Sample collection and storage.
Two milliliters of blood samples were collected aseptically into blood collection tubes (S-Monovette 7.5 mL, Sarstedt) by venipuncture from all the participants. To separate the plasma, blood samples were centrifuged at 4,000 × g for 10 minutes within 2 hours of collection. Stool samples were collected and preserved in a liquid nitrogen tank within 20 minutes of production. No additive or preservative was added to the fecal samples. All the samples were stored at –80°C, until analysis.
Laboratory analysis.
Laboratory assays were performed in the parasitology laboratory at icddr,b in Dhaka, Bangladesh. The biomarkers were tested in a single batch to minimize potential intra- and interbatch variations. Plasma RBP4 (R&D Systems Inc, Minneapolis, MN) and blood biomarkers such as C-reactive protein (CRP; Immundiagnostik, Bensheim, Germany), alpha 1-acid glycoprotein (AGP) (Alpco, Salem, NH, USA), low-density lipoprotein receptor-related protein 1 (LRP1; Biomatik, Wilmington, DE) and Ferritin (ORGENTEC Diagnostika GmbH, Mainz, Germany) were estimated using commercial ELISA kits following the instructions provided by the manufacturers. Hemoglobin status was determined using Hb 201 microcuvette of HemoCue Company. Plasma zinc was measured by the atomic absorption spectrometry method. Stool biomarkers were measured through ELISA according to the standard protocols given by the manufacturers. Stool samples were analyzed for MPO (Alpco, Salem, NH), NEO (GenWay Biotech, San Diego, CA), and AAT (Biovendor, Chandler, NC). Helicobacter pylori fecal antigen test was also performed using Amplified IDEIA Hp StAR (OXOID Limited, Hampshire, UK).

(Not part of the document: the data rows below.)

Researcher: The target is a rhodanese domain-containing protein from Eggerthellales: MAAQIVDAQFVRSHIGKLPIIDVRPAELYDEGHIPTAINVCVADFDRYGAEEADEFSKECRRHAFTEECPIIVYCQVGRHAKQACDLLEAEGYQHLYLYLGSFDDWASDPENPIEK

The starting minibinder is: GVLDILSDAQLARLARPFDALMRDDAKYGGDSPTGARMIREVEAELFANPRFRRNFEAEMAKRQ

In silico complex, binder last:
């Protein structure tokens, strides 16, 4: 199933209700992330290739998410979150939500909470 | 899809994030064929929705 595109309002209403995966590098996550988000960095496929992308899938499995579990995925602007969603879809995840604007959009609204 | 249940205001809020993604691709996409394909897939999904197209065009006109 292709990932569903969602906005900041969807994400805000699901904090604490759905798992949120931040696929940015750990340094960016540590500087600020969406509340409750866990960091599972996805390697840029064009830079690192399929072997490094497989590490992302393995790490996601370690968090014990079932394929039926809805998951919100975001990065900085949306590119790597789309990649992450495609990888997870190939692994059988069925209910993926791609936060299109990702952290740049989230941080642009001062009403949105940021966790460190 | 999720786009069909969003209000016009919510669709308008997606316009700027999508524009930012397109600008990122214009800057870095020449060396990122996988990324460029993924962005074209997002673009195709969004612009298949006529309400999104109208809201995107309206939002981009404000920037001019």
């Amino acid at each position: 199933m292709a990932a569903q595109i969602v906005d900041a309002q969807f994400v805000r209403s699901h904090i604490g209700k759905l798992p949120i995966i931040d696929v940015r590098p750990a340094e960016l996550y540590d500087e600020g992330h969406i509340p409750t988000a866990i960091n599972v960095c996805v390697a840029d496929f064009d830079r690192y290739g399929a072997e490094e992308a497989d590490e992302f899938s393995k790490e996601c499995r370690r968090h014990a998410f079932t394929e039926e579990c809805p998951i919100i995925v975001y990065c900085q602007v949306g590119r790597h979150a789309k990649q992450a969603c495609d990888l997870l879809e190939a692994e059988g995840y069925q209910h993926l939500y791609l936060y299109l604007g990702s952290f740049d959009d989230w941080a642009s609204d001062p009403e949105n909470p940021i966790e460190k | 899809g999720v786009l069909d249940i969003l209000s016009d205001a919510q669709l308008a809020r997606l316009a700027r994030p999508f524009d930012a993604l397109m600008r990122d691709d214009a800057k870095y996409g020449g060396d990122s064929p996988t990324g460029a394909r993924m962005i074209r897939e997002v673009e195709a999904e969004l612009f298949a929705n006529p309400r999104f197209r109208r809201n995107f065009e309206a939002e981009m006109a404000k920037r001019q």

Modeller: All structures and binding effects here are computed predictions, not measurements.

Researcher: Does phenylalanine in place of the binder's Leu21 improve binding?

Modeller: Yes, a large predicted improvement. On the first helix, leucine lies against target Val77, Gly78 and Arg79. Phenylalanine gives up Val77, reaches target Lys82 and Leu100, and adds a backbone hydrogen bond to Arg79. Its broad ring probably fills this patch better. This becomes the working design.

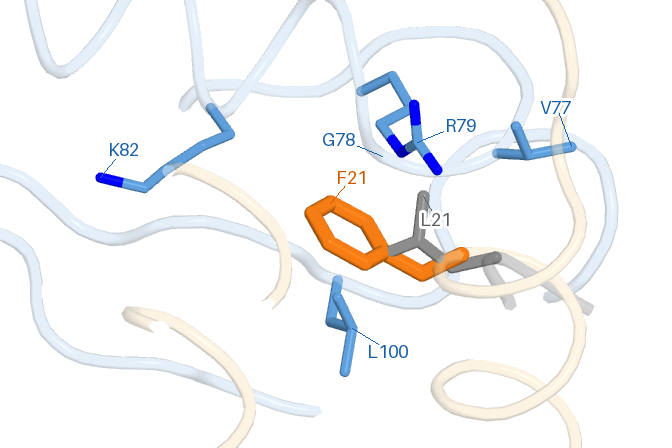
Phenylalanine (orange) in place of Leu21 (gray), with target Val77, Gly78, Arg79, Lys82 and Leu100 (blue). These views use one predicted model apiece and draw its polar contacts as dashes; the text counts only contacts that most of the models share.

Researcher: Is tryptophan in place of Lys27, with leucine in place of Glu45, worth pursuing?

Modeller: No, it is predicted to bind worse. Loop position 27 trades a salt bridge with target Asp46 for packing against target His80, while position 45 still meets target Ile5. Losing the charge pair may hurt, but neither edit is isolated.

Variables measured in this analysis.
The following variables were included in the study: demographic (age, sex, education, employment status); socioeconomic (family income, household animal exposure); water, sanitation, and hygiene practices (hand washes before taking or preparing foods and after using the toilet, improved water sources, improved sanitation, use of toilet paper); personal (SRQ-20 score, smoking, substance use); dietary (dietary diversity score calculated from FFQ); markers of systemic inflammation (CRP, AGP); biochemical (hemoglobin, ferritin, zinc); fecal biomarkers of altered gut health (MPO, NEO, AAT); enteric infection (H. pylori infection); plasma LRP1; plasma RBP4; and anthropometric variable (BMI). Dietary diversity score and SRQ-20 score were categorized based on previously published literature.29–31
Statistical analysis.
Results are expressed as mean (± SD) for normally distributed continuous variables and median with interquartile range (IQR) for asymmetric numeric variables. A proportion estimate was used to summarize the categorical variables. Nonparametric Mann–Whitney test was performed to examine the differences in RBP4 levels between the comparison groups. Spearman’s correlation coefficient (rho) was calculated to analyze the correlations of RBP4 with fecal biomarkers of altered gut health, inflammatory biomarkers, and plasma micronutrient levels of the participants. Multivariable linear regression was performed to test the association between RBP4 and fecal biomarkers of altered intestinal health after controlling for the potential confounders. We constructed three independent linear regression models considering RBP4 as the explanatory variable and MPO, NEO, and AAT as the outcome variables, respectively. Variables with skewed distribution (RBP4, MPO, NEO, AAT, AGP, CRP, and LRP1) were log-transformed before regression analyses. Covariates were included in each multivariable model if the P value was found to be < 0.2 in the univariate analysis. Multicollinearity was estimated by variance inflation factors (VIF). However, we did not exclude any variables for multicollinearity as VIF values were found to be < 4.0 in all the regression models. A two-tailed P value < 0.05 was considered statistically significant. All the analyses were performed using R version 3.5.3 (https://www.r-project.org, Foundation for Statistical Computing, Vienna, Austria) software.
RESULTS
General characteristics of the study population.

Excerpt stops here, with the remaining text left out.